■ **Prompt**:
Search the records for the word "MPLPKAVAGYFDKLEGPMKAVAIRLSEAVYERGPHLKATYAWGQPCWIGNERVVSIMAHARHCNLQLWSGARMAEQYFGRIEGSGKMLRHVKVRSPDEIDDELIDIIDRAIQLDQDAPVRVR" and pick out every line that has it.

Collection entries:
###

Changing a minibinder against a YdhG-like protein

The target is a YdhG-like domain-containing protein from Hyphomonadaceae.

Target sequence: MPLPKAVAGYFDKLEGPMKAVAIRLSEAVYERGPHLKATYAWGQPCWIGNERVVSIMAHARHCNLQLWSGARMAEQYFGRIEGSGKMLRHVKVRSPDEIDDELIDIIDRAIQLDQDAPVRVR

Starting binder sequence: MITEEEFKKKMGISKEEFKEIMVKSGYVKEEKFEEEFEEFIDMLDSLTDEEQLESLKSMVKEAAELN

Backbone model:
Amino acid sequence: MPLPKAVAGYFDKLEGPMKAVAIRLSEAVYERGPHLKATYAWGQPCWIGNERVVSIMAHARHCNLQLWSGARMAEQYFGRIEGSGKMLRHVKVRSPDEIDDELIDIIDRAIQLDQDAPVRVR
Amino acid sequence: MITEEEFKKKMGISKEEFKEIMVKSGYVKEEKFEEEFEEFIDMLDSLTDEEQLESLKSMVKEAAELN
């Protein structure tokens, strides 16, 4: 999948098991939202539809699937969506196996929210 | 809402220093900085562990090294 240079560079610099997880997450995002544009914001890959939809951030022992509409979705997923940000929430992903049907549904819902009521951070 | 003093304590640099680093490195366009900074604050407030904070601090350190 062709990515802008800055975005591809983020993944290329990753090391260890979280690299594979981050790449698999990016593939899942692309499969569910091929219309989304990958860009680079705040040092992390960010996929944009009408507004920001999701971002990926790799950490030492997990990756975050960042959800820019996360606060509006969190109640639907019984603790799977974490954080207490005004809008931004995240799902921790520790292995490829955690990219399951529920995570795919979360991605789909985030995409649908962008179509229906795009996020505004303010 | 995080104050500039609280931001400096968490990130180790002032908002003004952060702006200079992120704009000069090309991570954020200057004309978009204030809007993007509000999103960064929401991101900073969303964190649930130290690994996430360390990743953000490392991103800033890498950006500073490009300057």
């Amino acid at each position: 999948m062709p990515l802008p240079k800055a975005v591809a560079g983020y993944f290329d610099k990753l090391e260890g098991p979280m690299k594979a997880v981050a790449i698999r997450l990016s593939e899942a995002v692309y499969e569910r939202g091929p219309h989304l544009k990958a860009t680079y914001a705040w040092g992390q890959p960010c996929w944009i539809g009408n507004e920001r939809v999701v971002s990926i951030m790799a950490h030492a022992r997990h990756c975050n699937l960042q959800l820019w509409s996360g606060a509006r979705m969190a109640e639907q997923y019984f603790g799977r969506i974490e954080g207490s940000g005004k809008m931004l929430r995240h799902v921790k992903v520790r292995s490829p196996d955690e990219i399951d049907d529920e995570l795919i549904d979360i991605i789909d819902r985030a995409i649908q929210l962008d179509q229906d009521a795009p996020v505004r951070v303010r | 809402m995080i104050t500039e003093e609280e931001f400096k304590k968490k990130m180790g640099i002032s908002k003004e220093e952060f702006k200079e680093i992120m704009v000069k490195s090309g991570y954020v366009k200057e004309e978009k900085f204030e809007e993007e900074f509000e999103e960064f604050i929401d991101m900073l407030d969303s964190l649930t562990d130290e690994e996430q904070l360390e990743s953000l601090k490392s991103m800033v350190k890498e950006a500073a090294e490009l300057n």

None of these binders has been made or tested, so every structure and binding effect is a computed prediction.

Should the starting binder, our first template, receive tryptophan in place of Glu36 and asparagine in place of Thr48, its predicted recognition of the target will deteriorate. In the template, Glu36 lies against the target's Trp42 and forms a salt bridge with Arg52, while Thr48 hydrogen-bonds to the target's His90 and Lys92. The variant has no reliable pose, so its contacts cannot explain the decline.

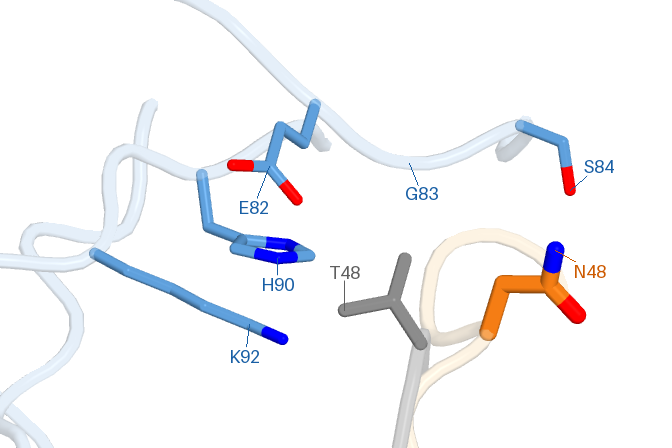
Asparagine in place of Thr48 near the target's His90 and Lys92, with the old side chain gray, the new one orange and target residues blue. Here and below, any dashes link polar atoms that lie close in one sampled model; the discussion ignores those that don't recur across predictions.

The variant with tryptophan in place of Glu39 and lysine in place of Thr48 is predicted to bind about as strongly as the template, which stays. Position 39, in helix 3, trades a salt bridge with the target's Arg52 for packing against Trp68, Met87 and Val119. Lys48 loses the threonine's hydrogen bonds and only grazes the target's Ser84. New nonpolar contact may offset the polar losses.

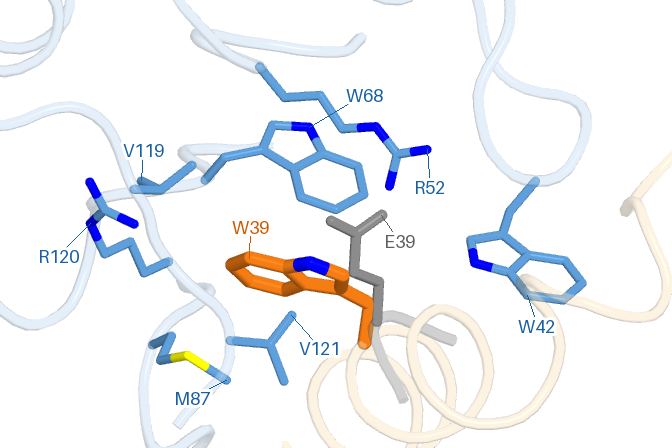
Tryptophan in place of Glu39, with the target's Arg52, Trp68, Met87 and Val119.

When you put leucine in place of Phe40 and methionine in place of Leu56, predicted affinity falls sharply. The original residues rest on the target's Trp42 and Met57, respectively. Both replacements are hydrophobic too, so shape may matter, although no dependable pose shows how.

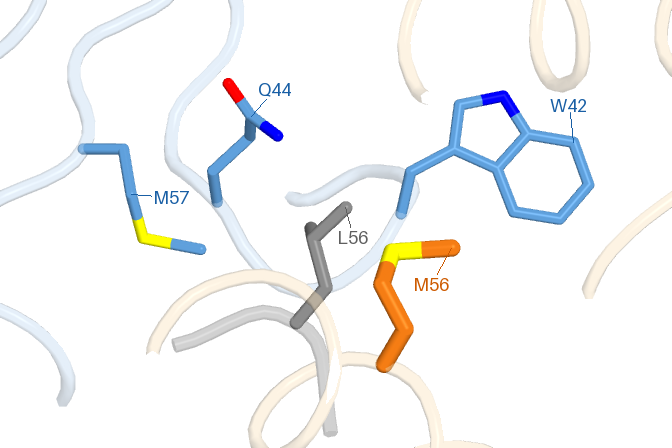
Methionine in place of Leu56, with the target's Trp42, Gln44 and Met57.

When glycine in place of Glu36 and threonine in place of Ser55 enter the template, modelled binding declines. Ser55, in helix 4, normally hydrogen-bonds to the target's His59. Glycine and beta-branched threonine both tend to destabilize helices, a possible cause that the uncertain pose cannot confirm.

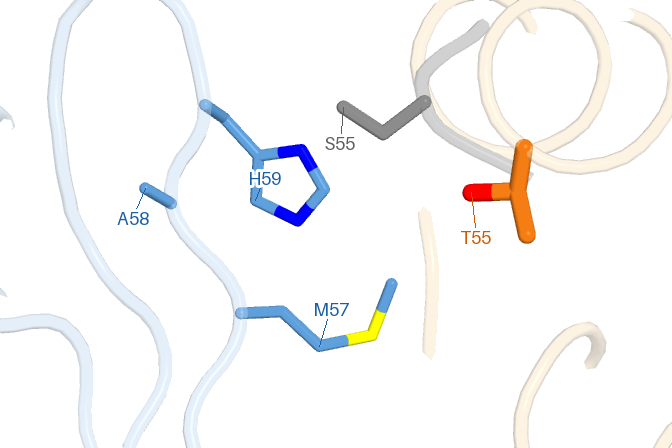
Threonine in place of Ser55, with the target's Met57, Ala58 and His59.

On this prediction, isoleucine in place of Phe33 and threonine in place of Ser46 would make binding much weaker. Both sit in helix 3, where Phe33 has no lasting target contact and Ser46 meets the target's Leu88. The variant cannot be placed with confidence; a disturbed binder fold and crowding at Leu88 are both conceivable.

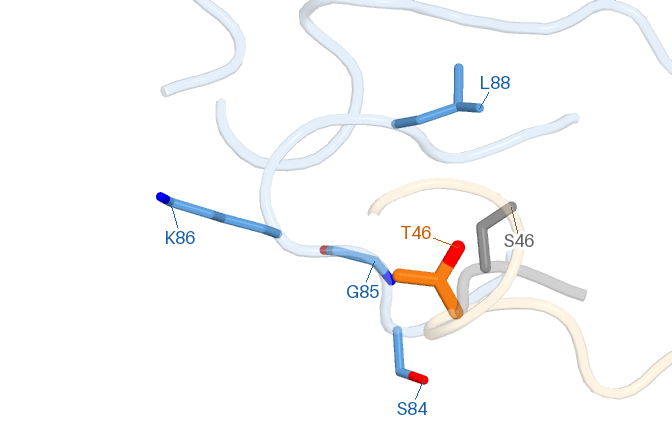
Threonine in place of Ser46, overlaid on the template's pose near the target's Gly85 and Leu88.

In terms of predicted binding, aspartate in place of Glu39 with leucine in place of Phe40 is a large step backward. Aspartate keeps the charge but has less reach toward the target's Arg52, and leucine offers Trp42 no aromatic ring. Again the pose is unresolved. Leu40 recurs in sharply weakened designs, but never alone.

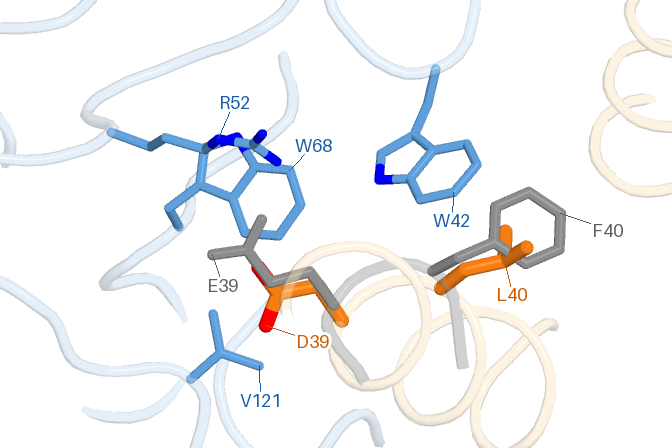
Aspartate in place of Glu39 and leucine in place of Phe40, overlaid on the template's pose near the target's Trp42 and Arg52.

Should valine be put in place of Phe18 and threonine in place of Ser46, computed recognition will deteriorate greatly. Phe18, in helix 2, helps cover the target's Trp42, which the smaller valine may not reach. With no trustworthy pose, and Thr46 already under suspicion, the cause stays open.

###

■ **Response to this exercise**:
Target sequence: MPLPKAVAGYFDKLEGPMKAVAIRLSEAVYERGPHLKATYAWGQPCWIGNERVVSIMAHARHCNLQLWSGARMAEQYFGRIEGSGKMLRHVKVRSPDEIDDELIDIIDRAIQLDQDAPVRVR
Amino acid sequence: MPLPKAVAGYFDKLEGPMKAVAIRLSEAVYERGPHLKATYAWGQPCWIGNERVVSIMAHARHCNLQLWSGARMAEQYFGRIEGSGKMLRHVKVRSPDEIDDELIDIIDRAIQLDQDAPVRVR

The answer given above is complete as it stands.